Work request —
Beginning with the very first line, please reproduce the entries exactly through the line containing "Co-folded model of".

Dataset records —
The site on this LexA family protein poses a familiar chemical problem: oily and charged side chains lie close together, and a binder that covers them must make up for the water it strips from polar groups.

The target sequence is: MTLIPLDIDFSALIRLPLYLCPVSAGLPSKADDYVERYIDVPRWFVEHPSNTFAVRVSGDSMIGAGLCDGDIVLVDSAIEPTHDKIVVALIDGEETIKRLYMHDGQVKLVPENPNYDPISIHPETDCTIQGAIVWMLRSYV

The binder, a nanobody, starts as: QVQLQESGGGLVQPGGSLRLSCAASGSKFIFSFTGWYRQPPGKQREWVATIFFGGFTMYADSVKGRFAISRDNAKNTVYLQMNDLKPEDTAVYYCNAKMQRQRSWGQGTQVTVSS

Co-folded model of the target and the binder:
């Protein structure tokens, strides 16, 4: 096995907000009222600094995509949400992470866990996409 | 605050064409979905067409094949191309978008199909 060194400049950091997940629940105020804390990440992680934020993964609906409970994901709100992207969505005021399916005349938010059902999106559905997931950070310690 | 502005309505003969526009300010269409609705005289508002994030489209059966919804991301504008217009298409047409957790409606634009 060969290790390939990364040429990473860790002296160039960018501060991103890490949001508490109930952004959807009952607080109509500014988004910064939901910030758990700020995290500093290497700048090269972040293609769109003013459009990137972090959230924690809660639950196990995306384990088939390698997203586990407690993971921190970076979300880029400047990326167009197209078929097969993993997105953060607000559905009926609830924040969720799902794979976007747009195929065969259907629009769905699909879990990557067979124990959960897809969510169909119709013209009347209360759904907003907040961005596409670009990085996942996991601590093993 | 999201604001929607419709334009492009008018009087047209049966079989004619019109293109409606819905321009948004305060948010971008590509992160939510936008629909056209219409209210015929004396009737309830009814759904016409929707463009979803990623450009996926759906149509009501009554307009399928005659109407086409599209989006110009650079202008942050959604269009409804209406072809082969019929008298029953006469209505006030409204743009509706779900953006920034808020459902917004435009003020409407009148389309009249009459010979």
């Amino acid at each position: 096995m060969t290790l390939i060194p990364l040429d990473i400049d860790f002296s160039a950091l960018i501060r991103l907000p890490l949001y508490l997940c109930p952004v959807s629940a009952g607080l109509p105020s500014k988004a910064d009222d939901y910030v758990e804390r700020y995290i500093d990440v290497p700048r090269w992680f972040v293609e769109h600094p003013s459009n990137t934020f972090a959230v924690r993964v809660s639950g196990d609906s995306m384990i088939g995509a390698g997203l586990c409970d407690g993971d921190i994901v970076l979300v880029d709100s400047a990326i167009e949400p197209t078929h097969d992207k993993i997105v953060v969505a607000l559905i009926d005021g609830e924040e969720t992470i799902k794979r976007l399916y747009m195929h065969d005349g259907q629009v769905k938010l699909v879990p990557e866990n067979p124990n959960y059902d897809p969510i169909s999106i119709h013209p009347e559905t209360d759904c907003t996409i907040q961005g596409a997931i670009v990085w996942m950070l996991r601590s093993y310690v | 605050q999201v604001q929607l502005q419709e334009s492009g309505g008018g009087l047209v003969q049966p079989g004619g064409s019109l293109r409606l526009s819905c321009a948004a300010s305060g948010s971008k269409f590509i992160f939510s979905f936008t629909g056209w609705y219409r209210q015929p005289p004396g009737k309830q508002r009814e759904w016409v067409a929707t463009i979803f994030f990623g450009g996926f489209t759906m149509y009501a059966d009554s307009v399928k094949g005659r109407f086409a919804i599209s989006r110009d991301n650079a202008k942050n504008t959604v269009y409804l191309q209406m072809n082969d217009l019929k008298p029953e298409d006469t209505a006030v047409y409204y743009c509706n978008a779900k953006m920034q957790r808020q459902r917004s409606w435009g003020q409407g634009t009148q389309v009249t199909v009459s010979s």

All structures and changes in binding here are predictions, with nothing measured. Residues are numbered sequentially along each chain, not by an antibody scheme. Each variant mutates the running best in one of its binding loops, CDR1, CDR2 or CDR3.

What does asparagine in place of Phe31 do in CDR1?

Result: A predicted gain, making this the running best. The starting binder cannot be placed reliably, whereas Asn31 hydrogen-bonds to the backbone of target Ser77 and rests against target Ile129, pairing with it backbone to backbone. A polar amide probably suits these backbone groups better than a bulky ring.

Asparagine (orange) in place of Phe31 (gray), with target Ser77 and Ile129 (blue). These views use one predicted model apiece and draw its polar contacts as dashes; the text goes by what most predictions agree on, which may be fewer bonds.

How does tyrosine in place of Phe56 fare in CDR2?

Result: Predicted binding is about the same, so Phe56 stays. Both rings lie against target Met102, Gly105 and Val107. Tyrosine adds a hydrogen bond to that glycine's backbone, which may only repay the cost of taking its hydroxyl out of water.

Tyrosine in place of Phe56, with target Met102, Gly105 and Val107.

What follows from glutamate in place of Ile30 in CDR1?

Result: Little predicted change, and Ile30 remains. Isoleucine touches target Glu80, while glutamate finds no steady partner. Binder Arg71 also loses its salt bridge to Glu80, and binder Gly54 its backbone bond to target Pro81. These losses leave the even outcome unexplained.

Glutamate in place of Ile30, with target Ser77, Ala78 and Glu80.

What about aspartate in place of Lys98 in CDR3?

Solution to this exercise —
The site on this LexA family protein poses a familiar chemical problem: oily and charged side chains lie close together, and a binder that covers them must make up for the water it strips from polar groups.

The target sequence is: MTLIPLDIDFSALIRLPLYLCPVSAGLPSKADDYVERYIDVPRWFVEHPSNTFAVRVSGDSMIGAGLCDGDIVLVDSAIEPTHDKIVVALIDGEETIKRLYMHDGQVKLVPENPNYDPISIHPETDCTIQGAIVWMLRSYV

The binder, a nanobody, starts as: QVQLQESGGGLVQPGGSLRLSCAASGSKFIFSFTGWYRQPPGKQREWVATIFFGGFTMYADSVKGRFAISRDNAKNTVYLQMNDLKPEDTAVYYCNAKMQRQRSWGQGTQVTVSS

Co-folded model of the target and the binder:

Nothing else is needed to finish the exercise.